Exercise instructions:
Once you reach the line with "Analyst: The modelled interaction gets stronger." below, copy each line exactly, stopping after the line with "Engineer: And Asp30 to Arg, in CDR1?", and skip any pictures.

Supplied data:
'''
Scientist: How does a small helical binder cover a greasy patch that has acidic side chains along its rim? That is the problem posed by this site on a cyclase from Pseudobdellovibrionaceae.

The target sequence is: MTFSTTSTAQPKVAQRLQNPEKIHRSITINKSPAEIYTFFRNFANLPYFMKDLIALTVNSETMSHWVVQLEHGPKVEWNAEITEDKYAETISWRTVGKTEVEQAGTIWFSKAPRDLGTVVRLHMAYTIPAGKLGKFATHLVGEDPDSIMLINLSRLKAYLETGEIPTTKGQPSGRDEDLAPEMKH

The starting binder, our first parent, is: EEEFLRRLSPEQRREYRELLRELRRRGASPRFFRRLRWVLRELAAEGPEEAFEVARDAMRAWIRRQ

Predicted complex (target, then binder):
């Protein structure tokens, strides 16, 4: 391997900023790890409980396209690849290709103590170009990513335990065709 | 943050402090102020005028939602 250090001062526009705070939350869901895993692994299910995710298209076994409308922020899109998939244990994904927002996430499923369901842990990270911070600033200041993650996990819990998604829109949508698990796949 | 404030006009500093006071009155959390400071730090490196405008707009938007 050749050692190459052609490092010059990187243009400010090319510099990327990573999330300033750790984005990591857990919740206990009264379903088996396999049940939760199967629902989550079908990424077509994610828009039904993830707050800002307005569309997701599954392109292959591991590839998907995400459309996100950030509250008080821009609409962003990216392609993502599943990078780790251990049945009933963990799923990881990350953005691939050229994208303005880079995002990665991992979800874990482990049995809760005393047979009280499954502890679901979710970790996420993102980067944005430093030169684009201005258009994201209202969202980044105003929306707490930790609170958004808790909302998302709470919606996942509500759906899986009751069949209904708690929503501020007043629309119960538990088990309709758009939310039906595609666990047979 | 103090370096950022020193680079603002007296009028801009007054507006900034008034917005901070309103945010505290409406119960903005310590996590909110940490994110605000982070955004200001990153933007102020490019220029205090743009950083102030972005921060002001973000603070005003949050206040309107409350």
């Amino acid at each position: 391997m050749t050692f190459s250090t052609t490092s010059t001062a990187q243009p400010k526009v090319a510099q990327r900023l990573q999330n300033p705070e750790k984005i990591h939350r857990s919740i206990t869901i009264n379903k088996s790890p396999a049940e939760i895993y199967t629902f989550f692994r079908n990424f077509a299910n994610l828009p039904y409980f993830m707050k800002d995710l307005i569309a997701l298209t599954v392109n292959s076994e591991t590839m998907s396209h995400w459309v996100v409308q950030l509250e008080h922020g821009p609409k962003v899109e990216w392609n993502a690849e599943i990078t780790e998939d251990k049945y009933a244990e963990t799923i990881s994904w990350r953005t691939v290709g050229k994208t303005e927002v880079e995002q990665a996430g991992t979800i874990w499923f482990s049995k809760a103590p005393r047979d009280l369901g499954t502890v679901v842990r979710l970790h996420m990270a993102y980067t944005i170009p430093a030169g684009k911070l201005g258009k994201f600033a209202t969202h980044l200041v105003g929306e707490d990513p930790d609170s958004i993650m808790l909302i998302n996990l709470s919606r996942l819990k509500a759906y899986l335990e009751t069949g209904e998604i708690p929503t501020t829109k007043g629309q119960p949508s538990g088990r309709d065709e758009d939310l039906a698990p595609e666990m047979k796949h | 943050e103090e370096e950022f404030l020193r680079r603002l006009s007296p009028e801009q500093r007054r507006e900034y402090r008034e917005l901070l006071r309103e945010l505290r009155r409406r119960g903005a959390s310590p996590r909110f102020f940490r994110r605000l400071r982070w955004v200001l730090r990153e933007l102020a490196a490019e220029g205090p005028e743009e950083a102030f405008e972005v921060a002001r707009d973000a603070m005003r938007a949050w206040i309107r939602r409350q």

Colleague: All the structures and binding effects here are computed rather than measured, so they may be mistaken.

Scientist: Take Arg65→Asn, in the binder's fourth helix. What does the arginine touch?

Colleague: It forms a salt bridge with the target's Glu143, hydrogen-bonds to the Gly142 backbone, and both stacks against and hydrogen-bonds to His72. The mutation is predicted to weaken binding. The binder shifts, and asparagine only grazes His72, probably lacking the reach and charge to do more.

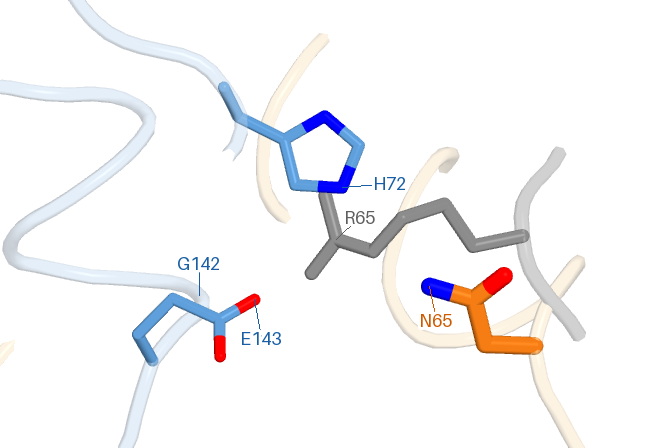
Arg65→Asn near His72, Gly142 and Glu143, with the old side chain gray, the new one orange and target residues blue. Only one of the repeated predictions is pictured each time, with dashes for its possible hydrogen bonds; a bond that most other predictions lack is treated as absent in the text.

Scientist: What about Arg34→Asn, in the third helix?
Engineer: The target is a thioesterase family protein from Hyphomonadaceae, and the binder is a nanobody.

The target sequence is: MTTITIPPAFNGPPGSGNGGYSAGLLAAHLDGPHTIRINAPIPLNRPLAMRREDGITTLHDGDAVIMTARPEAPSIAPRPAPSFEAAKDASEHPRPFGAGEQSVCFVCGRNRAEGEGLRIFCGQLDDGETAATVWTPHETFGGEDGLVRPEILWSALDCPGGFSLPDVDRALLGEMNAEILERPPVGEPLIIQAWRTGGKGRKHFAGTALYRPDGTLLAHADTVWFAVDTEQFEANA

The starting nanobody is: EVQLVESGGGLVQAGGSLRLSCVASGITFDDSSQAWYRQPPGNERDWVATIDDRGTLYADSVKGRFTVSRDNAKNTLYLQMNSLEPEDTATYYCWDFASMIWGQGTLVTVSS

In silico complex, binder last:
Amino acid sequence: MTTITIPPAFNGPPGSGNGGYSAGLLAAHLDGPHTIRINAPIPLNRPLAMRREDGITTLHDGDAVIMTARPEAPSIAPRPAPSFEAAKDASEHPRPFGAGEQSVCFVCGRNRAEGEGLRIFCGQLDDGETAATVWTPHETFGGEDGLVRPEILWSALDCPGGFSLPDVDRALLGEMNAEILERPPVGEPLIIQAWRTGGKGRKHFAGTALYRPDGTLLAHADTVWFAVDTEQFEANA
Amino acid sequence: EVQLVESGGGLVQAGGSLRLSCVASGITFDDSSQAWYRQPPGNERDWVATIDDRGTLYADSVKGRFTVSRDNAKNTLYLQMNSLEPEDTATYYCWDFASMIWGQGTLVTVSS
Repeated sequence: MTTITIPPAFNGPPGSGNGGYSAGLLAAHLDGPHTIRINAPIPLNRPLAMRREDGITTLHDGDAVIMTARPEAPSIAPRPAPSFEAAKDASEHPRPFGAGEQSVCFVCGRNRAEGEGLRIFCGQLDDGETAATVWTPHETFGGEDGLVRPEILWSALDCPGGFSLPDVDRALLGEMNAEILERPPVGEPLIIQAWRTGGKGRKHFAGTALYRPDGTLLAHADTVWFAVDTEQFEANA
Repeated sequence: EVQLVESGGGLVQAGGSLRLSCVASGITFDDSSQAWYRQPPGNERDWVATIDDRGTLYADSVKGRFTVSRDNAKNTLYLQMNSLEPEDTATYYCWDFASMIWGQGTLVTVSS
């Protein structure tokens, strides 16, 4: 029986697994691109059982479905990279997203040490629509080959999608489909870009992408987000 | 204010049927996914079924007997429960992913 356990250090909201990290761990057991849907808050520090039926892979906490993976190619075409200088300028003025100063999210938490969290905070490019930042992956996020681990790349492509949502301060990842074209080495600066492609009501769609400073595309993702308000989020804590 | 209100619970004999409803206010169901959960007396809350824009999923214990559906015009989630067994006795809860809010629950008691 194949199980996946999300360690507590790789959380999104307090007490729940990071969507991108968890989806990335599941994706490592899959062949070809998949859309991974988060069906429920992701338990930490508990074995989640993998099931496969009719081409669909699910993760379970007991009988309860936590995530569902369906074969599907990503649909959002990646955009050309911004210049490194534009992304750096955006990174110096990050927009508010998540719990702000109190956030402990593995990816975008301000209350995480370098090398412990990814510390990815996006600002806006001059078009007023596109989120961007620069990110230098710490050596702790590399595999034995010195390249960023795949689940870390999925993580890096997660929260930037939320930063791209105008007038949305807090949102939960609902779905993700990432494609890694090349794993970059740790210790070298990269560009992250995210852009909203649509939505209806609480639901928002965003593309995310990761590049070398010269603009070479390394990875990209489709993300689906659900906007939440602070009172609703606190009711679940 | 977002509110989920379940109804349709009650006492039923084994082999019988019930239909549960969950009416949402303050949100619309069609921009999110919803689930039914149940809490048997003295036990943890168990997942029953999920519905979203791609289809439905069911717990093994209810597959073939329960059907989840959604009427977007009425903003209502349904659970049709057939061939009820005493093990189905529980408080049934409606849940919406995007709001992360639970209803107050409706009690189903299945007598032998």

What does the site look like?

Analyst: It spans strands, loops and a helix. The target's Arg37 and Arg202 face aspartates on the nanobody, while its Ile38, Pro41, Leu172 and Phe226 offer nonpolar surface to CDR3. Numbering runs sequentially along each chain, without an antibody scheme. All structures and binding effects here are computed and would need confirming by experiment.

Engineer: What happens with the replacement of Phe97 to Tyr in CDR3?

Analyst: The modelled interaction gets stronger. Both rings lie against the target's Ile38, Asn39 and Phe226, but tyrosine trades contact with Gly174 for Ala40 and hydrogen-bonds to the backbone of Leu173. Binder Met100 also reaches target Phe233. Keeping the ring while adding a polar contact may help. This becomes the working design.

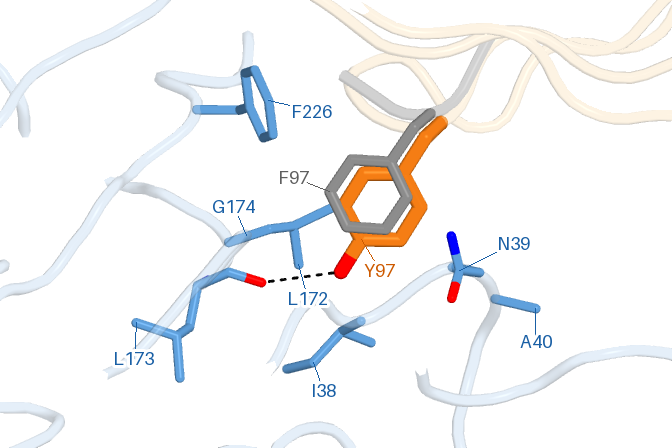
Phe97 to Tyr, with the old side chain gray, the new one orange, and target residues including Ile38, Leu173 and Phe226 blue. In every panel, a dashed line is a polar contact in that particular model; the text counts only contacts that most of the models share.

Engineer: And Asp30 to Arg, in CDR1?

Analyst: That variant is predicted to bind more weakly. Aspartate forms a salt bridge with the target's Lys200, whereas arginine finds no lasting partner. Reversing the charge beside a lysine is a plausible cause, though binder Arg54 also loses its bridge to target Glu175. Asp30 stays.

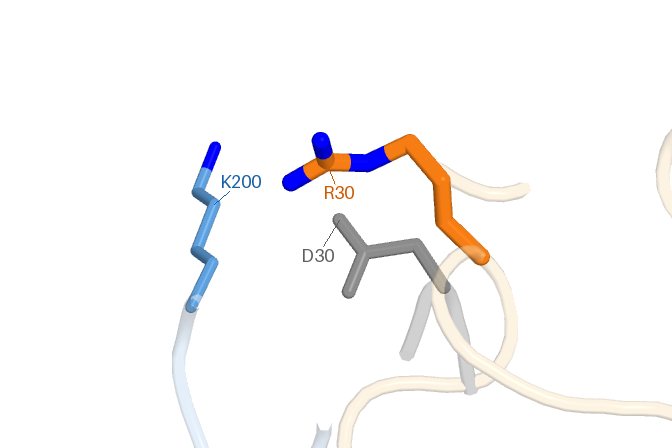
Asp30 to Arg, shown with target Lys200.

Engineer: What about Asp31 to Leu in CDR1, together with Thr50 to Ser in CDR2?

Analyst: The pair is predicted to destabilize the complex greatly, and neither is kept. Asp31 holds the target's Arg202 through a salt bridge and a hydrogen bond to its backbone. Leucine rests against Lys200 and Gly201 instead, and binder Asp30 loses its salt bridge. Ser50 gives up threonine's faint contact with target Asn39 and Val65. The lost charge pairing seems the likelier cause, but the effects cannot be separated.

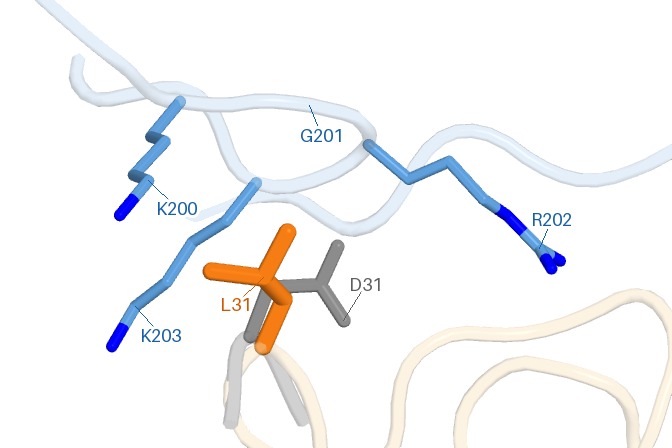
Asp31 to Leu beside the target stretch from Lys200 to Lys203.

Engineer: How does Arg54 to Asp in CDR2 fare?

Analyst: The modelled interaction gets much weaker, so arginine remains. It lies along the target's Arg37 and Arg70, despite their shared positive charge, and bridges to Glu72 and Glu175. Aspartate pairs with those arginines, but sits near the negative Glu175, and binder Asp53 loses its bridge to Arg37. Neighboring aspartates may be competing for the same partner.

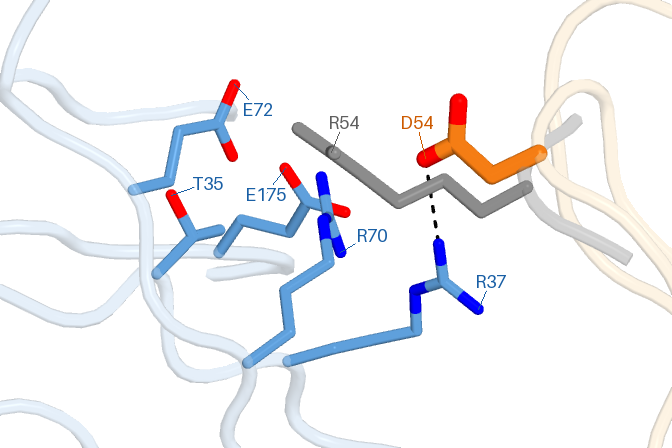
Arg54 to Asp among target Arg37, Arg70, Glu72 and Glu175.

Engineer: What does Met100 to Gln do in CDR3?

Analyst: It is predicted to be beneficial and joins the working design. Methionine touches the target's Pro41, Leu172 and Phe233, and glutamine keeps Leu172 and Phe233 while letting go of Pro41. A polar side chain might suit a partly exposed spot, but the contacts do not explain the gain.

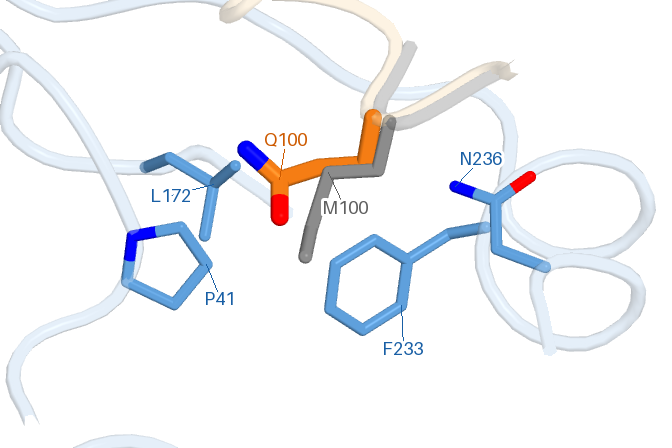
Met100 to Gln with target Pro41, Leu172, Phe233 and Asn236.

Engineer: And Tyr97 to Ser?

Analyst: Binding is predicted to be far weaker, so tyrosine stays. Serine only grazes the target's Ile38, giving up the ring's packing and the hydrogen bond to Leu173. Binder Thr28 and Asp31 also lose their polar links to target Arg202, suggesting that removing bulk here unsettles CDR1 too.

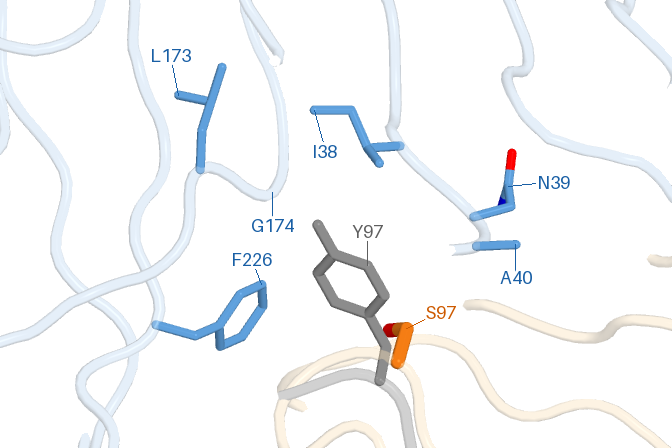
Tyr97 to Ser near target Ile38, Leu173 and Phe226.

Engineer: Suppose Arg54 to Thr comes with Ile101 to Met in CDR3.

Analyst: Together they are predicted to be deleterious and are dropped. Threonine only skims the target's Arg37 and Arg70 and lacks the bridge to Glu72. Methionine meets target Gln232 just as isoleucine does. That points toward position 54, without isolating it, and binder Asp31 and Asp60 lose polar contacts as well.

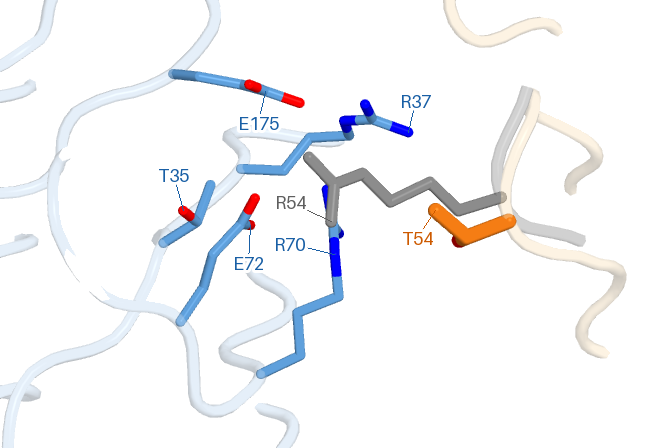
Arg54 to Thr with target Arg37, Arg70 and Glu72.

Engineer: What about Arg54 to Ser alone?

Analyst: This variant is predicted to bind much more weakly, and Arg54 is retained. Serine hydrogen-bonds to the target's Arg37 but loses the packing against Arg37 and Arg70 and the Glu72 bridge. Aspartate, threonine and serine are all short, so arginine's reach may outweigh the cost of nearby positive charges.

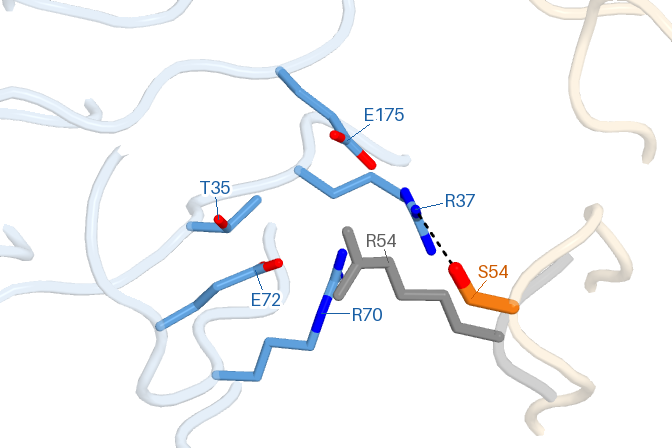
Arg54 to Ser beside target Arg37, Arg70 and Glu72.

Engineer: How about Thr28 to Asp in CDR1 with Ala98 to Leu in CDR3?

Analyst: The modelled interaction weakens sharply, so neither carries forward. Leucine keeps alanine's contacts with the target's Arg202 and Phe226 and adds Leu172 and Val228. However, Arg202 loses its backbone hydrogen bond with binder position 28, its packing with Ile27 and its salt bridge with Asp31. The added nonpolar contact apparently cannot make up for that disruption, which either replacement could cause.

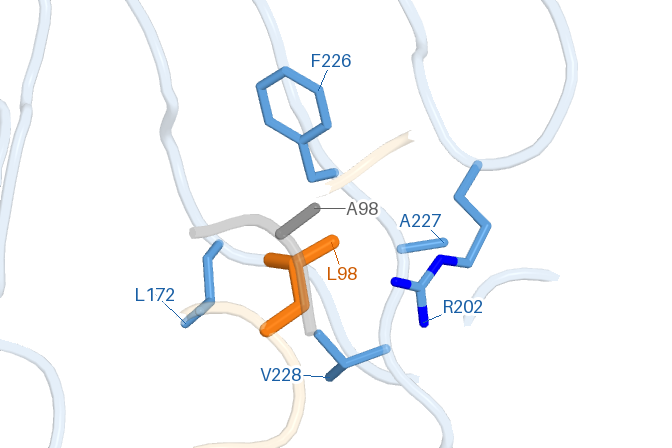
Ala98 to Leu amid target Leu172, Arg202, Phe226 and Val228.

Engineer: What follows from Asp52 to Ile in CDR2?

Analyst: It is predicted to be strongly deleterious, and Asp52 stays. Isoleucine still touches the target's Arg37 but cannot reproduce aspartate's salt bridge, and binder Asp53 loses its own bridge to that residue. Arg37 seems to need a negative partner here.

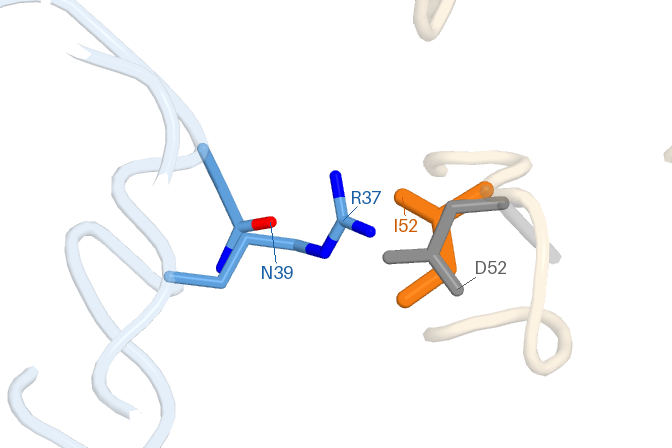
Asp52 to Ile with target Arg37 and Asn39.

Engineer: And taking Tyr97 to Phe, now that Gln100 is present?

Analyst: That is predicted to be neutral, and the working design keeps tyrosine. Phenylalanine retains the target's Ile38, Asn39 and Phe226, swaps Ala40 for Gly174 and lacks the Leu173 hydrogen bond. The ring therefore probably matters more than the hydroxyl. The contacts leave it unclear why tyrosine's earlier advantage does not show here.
'''
Task solution:
Analyst: The modelled interaction gets stronger. Both rings lie against the target's Ile38, Asn39 and Phe226, but tyrosine trades contact with Gly174 for Ala40 and hydrogen-bonds to the backbone of Leu173. Binder Met100 also reaches target Phe233. Keeping the ring while adding a polar contact may help. This becomes the working design.

Phe97 to Tyr, with the old side chain gray, the new one orange, and target residues including Ile38, Leu173 and Phe226 blue. In every panel, a dashed line is a polar contact in that particular model; the text counts only contacts that most of the models share.

Engineer: And Asp30 to Arg, in CDR1?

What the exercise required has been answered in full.